主屋占地寬敞明堂,雕飾古典且雍容,處處可見歲月沉淀的痕跡,又可見精修保養的心意。
彼時年輕一代都在外面小花園,大人們在主屋內,屋內分四廂,假山流水,花色錦簇,一般男子跟女眷多分開,不過畢竟是姑娘家生辰禮,成年男子多不參與,今日來的多是小輩及兩族婦人。
大抵是怕剛剛的動靜熱鬧了里面的長輩,如今這些小輩都不敢耽擱,步履加快進去了,但明黛放慢步子,到明謹身邊,低低道:“不說話也能惹事兒,二姐真是比以前更上一層樓。
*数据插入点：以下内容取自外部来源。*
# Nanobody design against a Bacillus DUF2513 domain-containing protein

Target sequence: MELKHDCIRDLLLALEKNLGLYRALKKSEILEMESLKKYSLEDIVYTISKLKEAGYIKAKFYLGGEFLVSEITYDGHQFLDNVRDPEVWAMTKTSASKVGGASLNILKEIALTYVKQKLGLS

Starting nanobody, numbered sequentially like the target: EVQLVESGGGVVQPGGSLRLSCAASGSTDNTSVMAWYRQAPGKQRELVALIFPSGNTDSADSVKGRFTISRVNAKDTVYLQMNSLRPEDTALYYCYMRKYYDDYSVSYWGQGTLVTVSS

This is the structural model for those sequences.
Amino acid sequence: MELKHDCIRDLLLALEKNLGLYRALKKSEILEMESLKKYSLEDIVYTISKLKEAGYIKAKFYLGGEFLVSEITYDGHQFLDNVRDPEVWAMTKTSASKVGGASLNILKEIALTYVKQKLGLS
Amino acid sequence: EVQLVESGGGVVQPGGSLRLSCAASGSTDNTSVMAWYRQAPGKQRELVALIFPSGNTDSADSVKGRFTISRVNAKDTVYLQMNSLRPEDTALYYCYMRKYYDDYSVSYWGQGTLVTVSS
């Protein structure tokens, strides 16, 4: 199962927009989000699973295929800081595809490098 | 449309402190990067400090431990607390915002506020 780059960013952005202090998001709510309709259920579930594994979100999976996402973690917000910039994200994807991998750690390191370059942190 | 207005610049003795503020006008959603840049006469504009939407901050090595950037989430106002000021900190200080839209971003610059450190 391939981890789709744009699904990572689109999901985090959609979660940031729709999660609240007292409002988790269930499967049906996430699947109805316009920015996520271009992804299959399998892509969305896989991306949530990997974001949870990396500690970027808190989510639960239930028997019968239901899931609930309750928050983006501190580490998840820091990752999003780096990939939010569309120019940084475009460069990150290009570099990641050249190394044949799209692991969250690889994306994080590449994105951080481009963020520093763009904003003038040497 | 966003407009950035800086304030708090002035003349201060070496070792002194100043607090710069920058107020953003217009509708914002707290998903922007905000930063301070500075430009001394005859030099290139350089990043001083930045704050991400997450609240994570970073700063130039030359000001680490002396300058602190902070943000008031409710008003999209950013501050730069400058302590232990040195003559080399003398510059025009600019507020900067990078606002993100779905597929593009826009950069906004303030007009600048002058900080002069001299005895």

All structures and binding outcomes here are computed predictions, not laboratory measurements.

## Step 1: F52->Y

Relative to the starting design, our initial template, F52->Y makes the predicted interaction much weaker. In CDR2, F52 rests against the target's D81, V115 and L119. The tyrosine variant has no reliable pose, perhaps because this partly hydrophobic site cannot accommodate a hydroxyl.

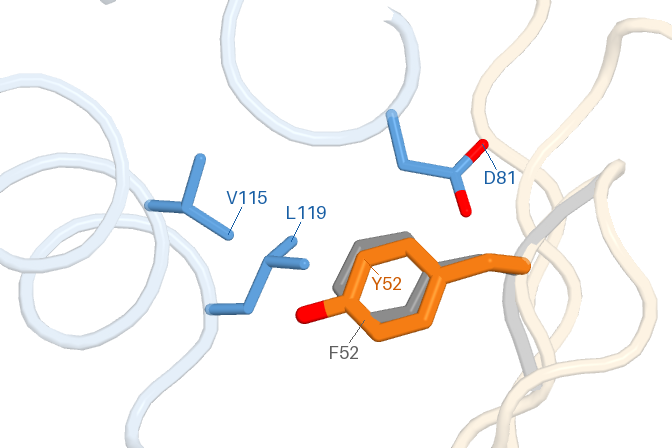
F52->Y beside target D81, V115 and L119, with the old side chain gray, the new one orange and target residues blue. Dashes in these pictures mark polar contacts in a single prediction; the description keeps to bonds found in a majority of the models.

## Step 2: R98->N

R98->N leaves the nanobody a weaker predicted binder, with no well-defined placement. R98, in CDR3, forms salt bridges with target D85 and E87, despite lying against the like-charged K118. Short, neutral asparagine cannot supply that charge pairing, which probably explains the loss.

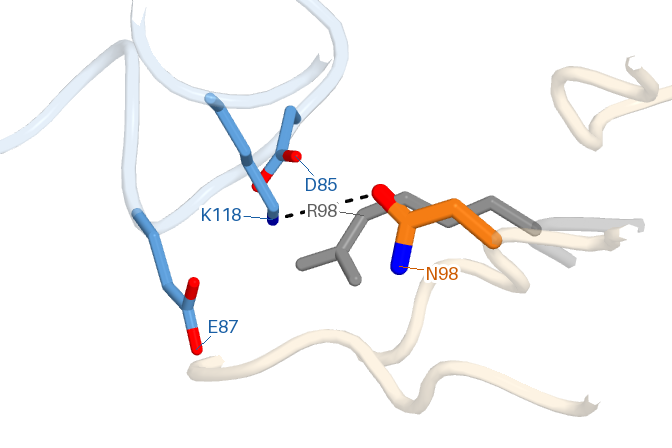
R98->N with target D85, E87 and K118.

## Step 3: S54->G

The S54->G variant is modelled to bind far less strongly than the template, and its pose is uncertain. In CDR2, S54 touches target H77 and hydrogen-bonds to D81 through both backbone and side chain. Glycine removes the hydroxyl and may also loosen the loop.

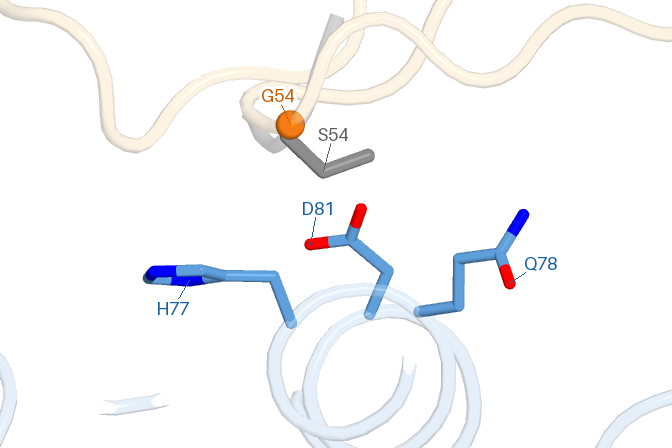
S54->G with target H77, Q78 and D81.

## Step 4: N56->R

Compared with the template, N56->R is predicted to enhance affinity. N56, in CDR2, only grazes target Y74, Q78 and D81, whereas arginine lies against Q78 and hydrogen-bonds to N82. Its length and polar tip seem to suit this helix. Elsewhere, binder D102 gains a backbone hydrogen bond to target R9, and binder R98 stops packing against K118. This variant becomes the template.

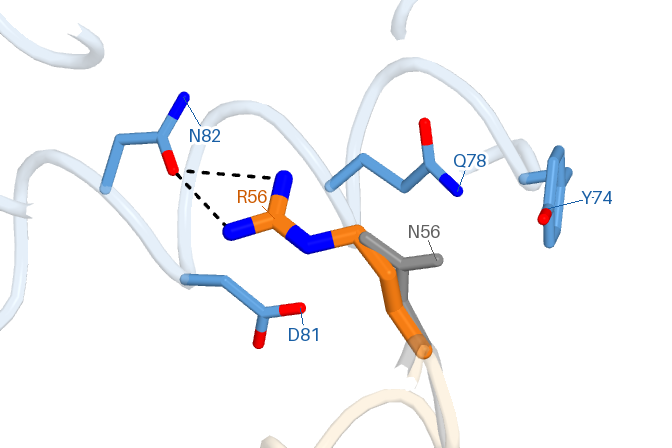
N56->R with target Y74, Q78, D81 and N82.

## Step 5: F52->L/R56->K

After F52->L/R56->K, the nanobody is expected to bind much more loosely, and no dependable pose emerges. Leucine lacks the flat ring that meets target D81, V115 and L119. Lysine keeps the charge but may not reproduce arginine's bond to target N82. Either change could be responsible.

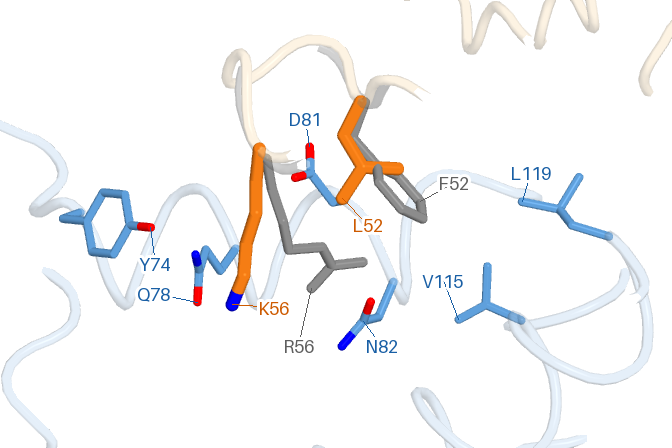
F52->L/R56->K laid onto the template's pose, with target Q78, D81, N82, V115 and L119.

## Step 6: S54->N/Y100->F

”
這三姑娘怕是心生懷疑了。
明謹回應:“無故冤枉姐姐,不禮貌。”
什么姐姐!這人還真心安理得了!
不過瞧著姿態如此穩健,怎覺得一切都沒出離對方預判的樣子。
明黛還欲說什么,忽然被一個人強行擠開。
可不是嬌蠻的謝明月么,這人憑著吃胖的矯碩身軀強行擠開明黛后,也壓低聲音做賊似得:“你之前不是很威風的嘛?怎么今天被欺負成這樣,如果沒有我,你不是要被欺負死?”
這話說得特別理直氣壯。
邊上明黛嗤了一聲,正想吐槽明月異想天開,莫非還以為明謹會承情?更別說她懷疑這本就可能是明謹自己引出來的,但她還沒說什么,就見剛剛對自己不假辭色的明謹對憨傻的謝明月露出了笑容,“嗯,小月月好厲害。”
再壓低聲音,總有人可以聽到一二的。
邊上明黛跟幾個謝家人表情跟見鬼一樣。
好吧,明月自己也沒好多少,整張臉表情都僵了。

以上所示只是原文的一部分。